Certain groups face a higher risk. People receiving long-term intravenous nutrition without biotin added to the solution are vulnerable, as are infants fed formulas that lack biotin. Long-term use of anti-seizure medications can interfere with biotin absorption and increase how quickly the body breaks it down. Smoking accelerates biotin breakdown as well. Pregnant women are another at-risk group: research suggests a substantial number develop marginal biotin deficiency during normal pregnancy, even without obvious symptoms. Certain liver diseases can reduce the body’s ability to recycle biotin, and rare inherited conditions like biotinidase deficiency impair biotin absorption from birth.

Biotin for Hair and Nails

Biotin supplements are marketed aggressively for hair growth and nail strength, and they’re among the most popular beauty supplements on the market. The actual evidence, however, tells a different story. A 2024 review in the Journal of the American Academy of Dermatology described the clinical support as “limited,” noting it consists mostly of isolated case reports rather than controlled trials. The authors wrote that “societal infatuation with biotin supplementation” is “vastly disproportionate to the insufficient clinical evidence supporting its efficacy.”

There are narrow exceptions. People with confirmed biotinidase deficiency clearly benefit from high-dose biotin, and there are anecdotal reports of improvement in conditions like brittle nail syndrome and uncombable hair syndrome. But for healthy individuals who already get enough biotin through diet, there is little reason to expect that extra biotin will make hair grow faster or nails grow stronger. If you’re experiencing hair loss or brittle nails, it’s more useful to investigate the underlying cause than to add a supplement.

The Lab Test Problem

This is the most important safety issue with biotin supplements, and it’s one many people don’t know about. High-dose biotin can interfere with a wide range of common lab tests, producing results that are either falsely high or falsely low. The FDA has issued safety warnings about this, specifically highlighting interference with troponin tests. Troponin is the primary blood marker used to diagnose heart attacks, and falsely low readings caused by biotin interference could lead to a missed diagnosis.
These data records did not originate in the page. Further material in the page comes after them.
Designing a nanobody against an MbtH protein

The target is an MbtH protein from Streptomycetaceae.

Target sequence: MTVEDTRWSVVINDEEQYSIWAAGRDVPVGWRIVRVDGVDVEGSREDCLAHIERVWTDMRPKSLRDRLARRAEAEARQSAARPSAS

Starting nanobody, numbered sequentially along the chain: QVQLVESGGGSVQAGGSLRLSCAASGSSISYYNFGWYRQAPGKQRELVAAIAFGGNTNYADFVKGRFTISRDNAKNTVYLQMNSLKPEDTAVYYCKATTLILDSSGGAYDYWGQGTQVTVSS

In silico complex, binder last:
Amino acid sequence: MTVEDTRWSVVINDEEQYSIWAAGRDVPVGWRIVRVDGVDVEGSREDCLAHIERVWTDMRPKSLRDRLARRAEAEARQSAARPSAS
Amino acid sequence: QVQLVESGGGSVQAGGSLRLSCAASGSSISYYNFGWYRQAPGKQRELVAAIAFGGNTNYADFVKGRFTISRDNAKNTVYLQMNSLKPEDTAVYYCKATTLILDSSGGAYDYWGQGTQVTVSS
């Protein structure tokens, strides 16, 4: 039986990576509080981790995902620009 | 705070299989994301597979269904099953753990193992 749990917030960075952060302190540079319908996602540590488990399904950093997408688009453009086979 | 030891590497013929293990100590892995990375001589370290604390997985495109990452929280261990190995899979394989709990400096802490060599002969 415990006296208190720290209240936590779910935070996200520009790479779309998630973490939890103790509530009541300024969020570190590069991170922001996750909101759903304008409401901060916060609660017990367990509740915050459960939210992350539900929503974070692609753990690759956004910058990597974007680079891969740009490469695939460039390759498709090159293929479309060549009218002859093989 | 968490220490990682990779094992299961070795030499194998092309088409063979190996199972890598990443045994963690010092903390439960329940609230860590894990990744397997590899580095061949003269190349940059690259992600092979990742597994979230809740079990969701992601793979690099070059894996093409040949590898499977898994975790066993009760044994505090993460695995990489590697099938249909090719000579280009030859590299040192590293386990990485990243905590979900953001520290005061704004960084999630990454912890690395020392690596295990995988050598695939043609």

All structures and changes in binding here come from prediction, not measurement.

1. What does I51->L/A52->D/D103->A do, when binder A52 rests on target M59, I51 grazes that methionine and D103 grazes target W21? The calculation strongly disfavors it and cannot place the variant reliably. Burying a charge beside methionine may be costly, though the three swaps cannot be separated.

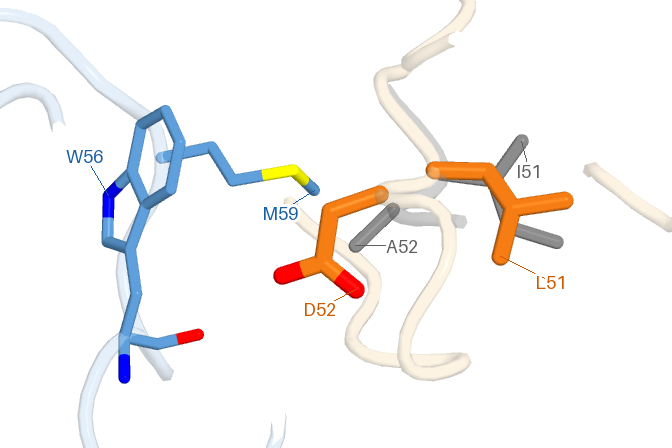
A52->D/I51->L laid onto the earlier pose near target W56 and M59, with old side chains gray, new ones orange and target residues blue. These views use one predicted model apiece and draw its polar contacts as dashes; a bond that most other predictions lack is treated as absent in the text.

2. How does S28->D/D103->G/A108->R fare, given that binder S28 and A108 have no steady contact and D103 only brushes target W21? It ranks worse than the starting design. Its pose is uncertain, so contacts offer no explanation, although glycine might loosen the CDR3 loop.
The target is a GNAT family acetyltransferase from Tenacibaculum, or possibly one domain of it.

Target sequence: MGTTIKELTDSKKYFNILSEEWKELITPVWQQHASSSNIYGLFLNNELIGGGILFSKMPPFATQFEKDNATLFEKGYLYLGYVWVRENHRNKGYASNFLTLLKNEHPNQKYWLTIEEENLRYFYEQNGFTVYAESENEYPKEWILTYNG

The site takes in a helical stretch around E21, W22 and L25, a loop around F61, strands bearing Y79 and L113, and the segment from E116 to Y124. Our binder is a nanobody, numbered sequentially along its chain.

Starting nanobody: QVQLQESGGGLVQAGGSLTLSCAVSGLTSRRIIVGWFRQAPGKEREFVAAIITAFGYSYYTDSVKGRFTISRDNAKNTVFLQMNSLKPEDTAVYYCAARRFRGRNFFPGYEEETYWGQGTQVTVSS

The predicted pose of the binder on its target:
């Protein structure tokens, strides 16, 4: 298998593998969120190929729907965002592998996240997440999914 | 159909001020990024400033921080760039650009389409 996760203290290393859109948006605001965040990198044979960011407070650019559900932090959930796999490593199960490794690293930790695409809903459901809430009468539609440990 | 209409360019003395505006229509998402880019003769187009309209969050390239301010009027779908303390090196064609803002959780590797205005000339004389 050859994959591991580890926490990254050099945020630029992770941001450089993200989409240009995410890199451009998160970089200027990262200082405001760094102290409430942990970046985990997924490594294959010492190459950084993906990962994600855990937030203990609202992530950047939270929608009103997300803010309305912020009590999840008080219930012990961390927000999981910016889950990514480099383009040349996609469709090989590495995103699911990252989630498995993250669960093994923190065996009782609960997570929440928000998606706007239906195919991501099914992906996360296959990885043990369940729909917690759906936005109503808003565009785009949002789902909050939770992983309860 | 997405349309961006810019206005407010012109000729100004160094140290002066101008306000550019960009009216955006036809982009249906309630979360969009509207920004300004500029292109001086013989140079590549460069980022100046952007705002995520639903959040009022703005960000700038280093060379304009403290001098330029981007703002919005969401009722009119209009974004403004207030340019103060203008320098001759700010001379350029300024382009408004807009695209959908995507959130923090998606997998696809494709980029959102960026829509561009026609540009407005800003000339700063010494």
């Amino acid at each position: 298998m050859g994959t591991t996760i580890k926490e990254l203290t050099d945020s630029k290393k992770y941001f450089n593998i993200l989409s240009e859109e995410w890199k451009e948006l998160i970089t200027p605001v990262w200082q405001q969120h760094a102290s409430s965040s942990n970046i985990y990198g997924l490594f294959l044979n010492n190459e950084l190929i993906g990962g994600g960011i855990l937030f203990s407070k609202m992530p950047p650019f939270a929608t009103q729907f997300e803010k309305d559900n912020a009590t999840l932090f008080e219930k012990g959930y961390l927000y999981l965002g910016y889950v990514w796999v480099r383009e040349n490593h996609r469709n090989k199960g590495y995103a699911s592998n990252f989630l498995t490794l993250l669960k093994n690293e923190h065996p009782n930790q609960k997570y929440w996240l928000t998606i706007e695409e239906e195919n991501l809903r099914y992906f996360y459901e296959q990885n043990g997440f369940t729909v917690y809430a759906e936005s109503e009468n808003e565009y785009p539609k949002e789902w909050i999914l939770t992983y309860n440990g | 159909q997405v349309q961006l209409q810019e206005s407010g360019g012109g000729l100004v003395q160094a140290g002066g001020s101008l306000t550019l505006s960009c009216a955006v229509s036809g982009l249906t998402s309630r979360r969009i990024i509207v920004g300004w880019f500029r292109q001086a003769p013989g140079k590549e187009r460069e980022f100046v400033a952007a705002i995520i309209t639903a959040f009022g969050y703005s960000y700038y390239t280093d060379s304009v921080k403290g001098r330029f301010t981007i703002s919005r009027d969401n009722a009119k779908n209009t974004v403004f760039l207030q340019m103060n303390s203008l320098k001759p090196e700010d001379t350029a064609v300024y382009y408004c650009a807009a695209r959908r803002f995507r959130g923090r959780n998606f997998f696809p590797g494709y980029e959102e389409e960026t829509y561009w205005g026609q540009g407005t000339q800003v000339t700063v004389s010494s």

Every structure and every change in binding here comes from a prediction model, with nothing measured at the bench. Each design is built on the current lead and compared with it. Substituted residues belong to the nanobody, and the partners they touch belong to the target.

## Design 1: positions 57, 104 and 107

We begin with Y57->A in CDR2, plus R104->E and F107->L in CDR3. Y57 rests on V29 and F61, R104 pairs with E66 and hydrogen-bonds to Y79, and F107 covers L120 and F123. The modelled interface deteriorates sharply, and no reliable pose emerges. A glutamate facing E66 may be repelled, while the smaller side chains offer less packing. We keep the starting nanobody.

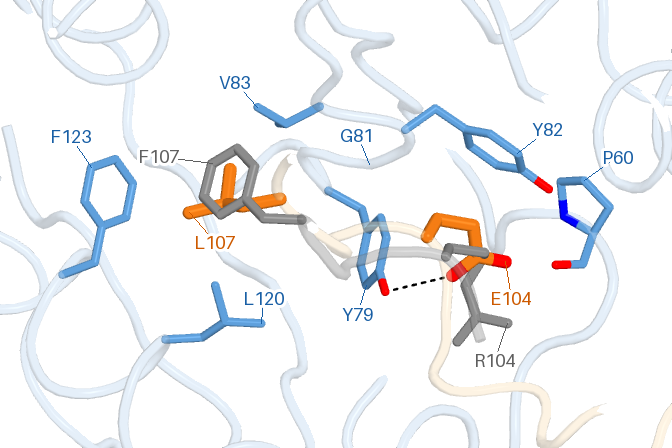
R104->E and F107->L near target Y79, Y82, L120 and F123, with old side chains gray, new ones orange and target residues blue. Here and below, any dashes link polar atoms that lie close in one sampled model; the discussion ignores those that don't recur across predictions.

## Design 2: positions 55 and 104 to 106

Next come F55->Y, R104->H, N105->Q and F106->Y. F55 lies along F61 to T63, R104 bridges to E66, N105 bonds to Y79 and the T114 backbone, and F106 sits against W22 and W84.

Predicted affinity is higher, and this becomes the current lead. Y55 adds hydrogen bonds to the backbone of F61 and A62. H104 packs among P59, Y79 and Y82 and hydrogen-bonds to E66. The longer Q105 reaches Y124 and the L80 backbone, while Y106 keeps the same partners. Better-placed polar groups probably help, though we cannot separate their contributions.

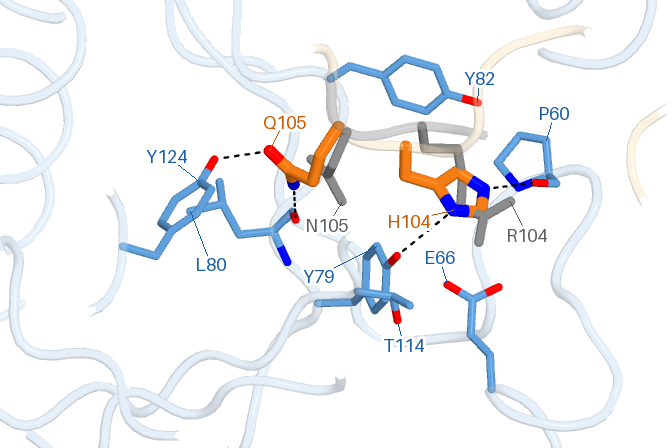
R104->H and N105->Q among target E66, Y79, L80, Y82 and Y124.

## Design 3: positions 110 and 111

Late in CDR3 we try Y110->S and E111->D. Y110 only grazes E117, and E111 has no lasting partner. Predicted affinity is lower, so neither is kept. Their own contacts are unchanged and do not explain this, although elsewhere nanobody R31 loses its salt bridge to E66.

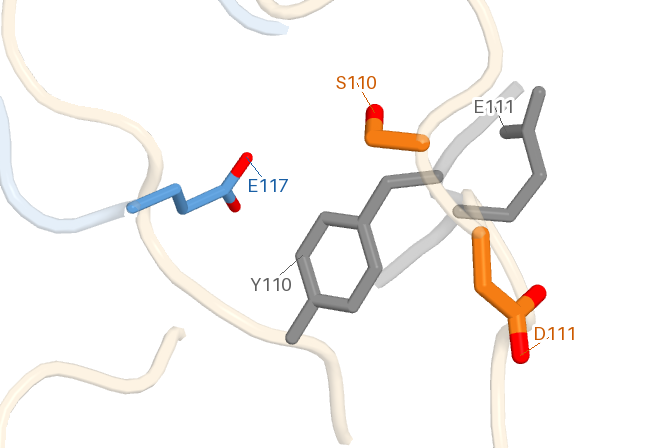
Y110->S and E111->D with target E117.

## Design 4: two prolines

Thyroid function tests are also affected. Biotin can cause results that mimic hyperthyroidism (overactive thyroid) in a person with a perfectly normal thyroid, potentially triggering unnecessary treatment. The interference extends to hormone panels, vitamin D tests, and other immunoassays that use biotin-based chemistry in their design.

Many over-the-counter biotin supplements contain 5,000 to 10,000 mcg per pill, which is 166 to 333 times the daily adequate intake. At these doses, the risk of lab interference is real. If you take biotin supplements and need blood work, let your healthcare provider know. Stopping the supplement for a few days before testing is typically enough to clear biotin from your system and restore accurate results.

Why Excess Biotin Isn’t Simply Harmless

Because biotin is water-soluble, your kidneys do filter out excess amounts. This has led to a general perception that you can’t really take too much. While biotin at high doses doesn’t appear to cause direct toxicity in the way that fat-soluble vitamins like A or D can, the lab test interference described above is a concrete, documented harm. The Journal of the American Academy of Dermatology review put it plainly: there is “scant evidence for supplementation in healthy individuals, but definite risk of potential harm.” For most people eating a varied diet, the 30 mcg your body needs is already covered by food.